Trump urged the rioters to “stay” peaceful after they had already attacked law enforcement, broken windows, and forced their way into the building. When he finally instructed his rioters to go home, hours after what Senate majority leader Mitch McConnell characterized as a “failed insurrection” had begun, he reiterated that he believed the election to have been stolen and assured the thugs inside the Capitol, “We love you, you’re very special.” A day that began with President Trump’s rally ended with death, destruction, and desecration.

Yet the origin of yesterday’s events was not a rally — sure, that was the spark — but an idea. A deeply pernicious idea that the election had been stolen from President Trump. An idea propagated by none other than Ted Cruz. Prior to yesterday’s events, Cruz had pledged to object to the certification of the Electoral College vote in all of the battleground states and to call for an electoral commission to investigate the myriad fraud claims made by the president and his legal team over the last two months. Forget that these claims have been investigated, litigated, and disproved over and over again, Cruz was willing to muddy the waters further, divide the country more deeply, and even risk violence to do what he does best: stage a political stunt.

In fact, he still is. Even after the siege on the Capitol Building, Cruz shamelessly voted to overturn the results of the election and throw out the electoral votes in both Arizona and Pennsylvania. Right when his country and party needed him most, when its most high-profile, rock-ribbed, ruby-red conservative in the Senate could have stood up and said “enough” to the lies, he couldn’t bring himself to be any more responsible than Donald Trump.
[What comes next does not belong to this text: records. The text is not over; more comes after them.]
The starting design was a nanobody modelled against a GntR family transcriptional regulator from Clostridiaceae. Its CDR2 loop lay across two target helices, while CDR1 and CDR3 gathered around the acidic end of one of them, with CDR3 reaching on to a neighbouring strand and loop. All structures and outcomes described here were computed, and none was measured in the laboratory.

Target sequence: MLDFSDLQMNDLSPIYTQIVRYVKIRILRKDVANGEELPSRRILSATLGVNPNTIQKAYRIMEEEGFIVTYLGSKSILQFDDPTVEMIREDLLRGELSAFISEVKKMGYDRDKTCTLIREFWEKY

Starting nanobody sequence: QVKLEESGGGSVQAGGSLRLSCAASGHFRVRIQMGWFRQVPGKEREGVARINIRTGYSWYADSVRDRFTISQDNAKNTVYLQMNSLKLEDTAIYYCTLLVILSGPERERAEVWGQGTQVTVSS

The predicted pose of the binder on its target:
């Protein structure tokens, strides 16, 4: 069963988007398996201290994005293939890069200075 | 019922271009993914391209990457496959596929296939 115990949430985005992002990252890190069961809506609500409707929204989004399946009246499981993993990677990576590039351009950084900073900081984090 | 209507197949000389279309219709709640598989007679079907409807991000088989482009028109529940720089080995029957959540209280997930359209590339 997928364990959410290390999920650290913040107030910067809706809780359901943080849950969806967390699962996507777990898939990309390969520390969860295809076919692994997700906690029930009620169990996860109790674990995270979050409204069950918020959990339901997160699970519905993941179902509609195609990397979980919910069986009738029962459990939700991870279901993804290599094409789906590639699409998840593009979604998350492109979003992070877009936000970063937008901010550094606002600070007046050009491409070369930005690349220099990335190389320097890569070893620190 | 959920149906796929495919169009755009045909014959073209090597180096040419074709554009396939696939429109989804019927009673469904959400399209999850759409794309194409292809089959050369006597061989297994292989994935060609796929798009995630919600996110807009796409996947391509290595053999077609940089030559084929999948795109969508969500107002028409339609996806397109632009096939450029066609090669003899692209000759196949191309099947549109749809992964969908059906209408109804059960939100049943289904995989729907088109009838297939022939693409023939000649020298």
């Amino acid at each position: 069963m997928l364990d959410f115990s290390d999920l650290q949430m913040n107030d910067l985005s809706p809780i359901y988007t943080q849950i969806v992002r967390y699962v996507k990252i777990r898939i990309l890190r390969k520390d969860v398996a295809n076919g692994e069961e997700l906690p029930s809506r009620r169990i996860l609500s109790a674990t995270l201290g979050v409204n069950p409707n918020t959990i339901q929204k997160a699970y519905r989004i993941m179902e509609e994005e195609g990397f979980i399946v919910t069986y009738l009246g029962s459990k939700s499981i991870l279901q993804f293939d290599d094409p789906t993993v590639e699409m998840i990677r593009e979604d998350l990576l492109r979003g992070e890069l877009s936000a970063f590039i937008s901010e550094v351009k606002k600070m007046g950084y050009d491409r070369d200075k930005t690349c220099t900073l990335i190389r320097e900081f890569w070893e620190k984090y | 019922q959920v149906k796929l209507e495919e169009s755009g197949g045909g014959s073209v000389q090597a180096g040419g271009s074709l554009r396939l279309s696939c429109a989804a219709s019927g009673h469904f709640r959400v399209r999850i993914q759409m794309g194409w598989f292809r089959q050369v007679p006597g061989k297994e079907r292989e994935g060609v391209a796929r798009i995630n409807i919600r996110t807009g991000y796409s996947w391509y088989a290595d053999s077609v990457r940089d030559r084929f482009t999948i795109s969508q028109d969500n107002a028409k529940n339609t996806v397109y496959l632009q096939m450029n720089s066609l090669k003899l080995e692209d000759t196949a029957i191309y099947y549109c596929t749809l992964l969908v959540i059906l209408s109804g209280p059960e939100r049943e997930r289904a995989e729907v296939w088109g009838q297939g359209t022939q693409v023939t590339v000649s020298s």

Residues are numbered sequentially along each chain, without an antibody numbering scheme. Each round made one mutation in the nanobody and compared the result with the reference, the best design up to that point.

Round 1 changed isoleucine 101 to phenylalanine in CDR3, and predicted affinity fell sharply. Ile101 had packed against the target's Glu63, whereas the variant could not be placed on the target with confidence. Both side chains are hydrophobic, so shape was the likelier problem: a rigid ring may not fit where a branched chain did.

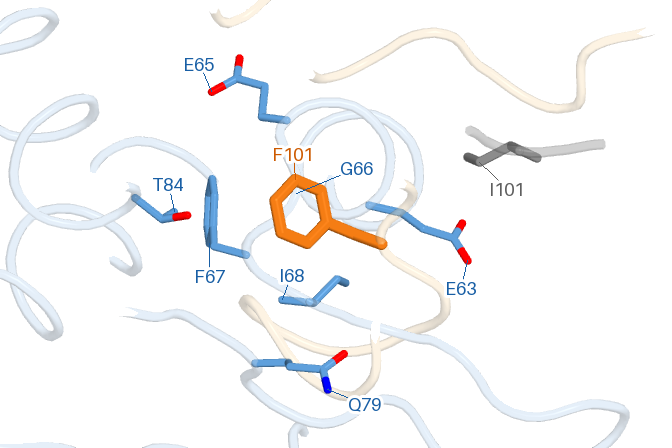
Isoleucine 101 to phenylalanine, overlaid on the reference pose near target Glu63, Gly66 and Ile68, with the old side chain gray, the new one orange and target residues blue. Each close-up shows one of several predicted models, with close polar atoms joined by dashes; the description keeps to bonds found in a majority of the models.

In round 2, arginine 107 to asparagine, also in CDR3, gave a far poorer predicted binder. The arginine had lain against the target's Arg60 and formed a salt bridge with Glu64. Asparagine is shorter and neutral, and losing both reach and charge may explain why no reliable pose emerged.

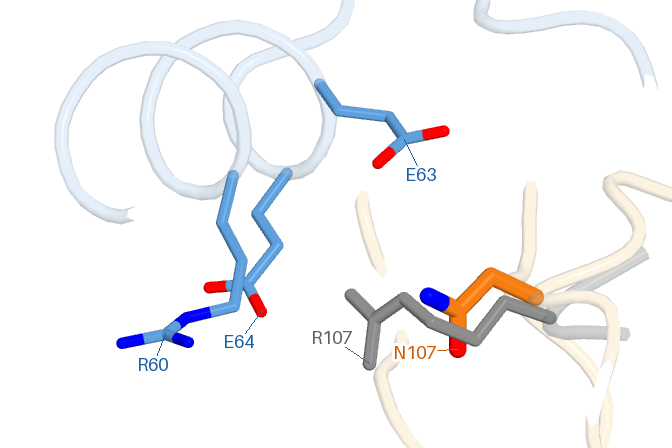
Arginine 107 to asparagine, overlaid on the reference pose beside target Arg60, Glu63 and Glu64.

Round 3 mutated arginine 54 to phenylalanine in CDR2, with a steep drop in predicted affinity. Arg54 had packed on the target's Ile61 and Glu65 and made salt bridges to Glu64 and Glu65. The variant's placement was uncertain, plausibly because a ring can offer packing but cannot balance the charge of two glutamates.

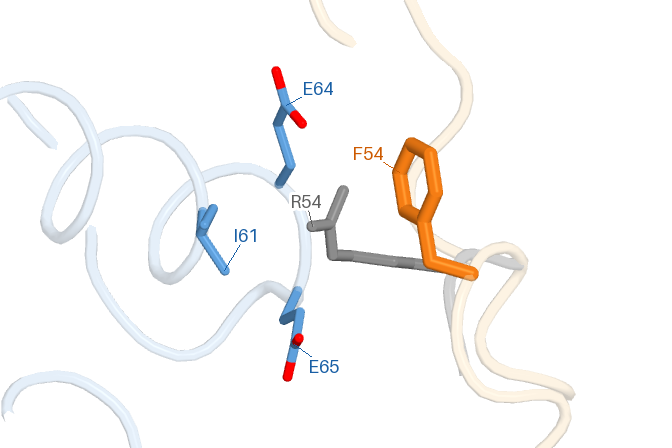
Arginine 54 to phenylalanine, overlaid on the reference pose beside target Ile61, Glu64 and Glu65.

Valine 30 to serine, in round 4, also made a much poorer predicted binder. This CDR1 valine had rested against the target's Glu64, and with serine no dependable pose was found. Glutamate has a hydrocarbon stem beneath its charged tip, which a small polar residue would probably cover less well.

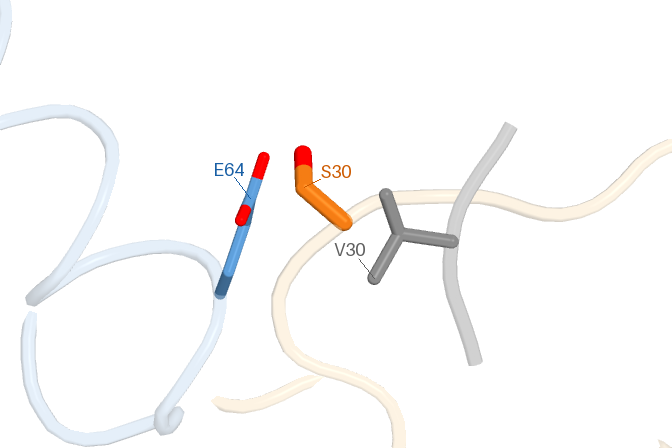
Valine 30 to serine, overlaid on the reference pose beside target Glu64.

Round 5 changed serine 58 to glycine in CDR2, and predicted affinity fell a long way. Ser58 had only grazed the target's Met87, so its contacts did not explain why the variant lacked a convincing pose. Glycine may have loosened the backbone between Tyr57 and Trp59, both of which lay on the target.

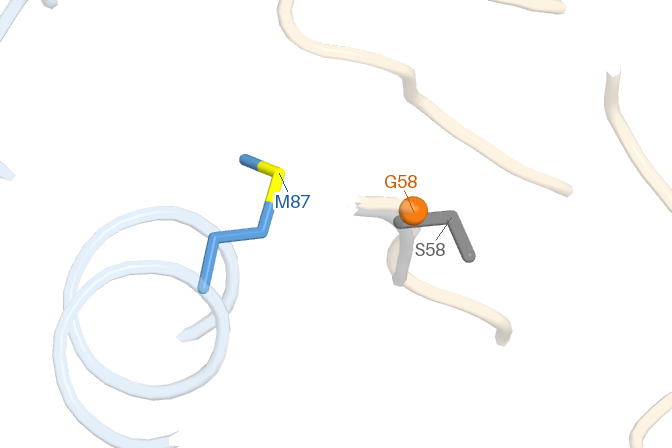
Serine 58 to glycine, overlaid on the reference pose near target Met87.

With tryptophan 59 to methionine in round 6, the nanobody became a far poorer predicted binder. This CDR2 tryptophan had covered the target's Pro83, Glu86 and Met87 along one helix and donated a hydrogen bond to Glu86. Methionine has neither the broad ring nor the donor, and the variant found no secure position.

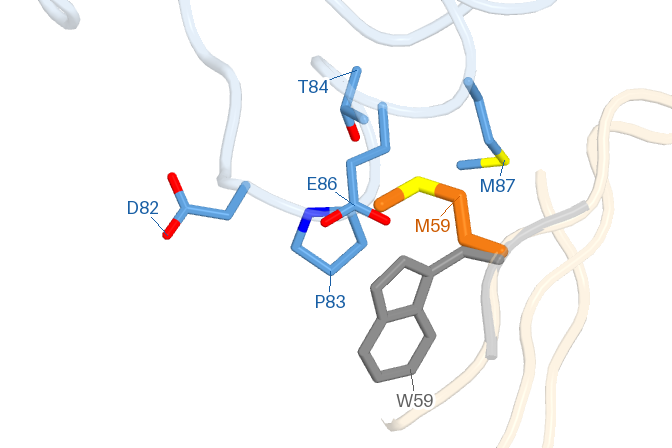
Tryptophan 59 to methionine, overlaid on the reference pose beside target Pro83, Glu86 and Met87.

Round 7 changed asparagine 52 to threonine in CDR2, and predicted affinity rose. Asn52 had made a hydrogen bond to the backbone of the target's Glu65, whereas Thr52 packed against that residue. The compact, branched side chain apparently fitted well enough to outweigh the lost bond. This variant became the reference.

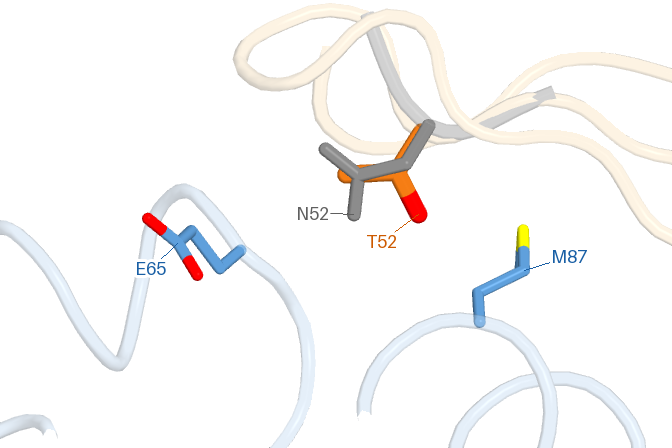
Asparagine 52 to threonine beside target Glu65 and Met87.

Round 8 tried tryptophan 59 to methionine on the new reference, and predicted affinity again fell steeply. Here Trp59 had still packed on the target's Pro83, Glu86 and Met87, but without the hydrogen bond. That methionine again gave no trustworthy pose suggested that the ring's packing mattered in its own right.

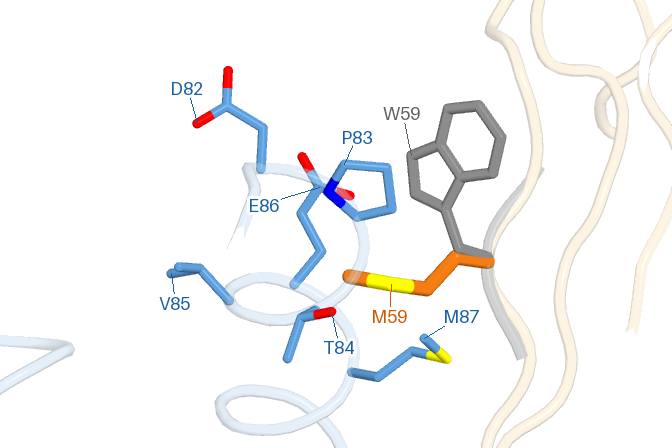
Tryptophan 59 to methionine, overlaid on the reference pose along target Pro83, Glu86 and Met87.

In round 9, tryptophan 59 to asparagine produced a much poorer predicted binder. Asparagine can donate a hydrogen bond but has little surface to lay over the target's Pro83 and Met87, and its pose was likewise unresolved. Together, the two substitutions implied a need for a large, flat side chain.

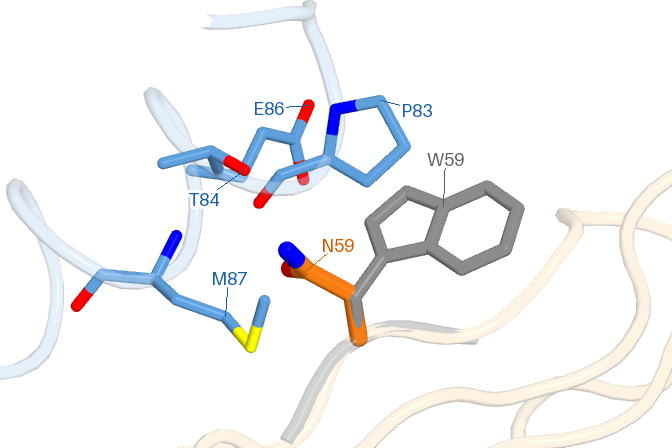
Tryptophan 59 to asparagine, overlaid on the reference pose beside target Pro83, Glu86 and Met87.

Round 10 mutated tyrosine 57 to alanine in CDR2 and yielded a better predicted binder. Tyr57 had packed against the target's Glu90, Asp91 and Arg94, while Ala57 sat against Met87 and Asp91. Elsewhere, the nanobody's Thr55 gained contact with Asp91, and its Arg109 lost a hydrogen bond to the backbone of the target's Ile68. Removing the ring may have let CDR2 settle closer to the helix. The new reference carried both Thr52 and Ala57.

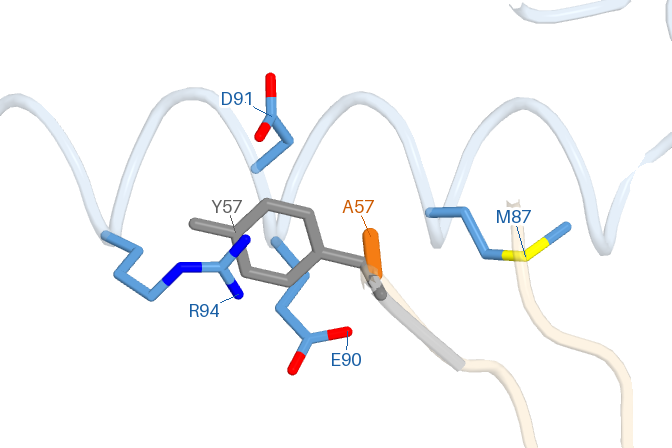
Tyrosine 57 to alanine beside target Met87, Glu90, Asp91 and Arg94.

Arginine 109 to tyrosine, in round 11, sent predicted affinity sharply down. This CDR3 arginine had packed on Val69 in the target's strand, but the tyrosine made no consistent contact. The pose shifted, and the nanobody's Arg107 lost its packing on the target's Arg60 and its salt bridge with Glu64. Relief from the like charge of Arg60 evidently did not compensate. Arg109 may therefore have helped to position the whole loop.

Except Cruz is perhaps even more culpable, since he assuredly knows better.

Mitch McConnell gave extraordinary speeches before and after the attack on the Capitol, dismissing the president’s conspiracy theories and calling the vote to certify the election results the most important of his career. Mitt Romney blasted the president for allowing his “injured pride” to “incite an insurrection.” Ben Sasse and Mike Lee both unequivocally denounced the effort to overturn the election and the incursion on the Capitol. But many Republicans believe Romney to be a squish, McConnell to be a snake, Sasse to be a glorified history professor, and they don’t know who Mike Lee is. Only Cruz had the trust and stature within the party to end this.

This hour was made to be Ted Cruz’s finest. Instead, it was his most dishonorable.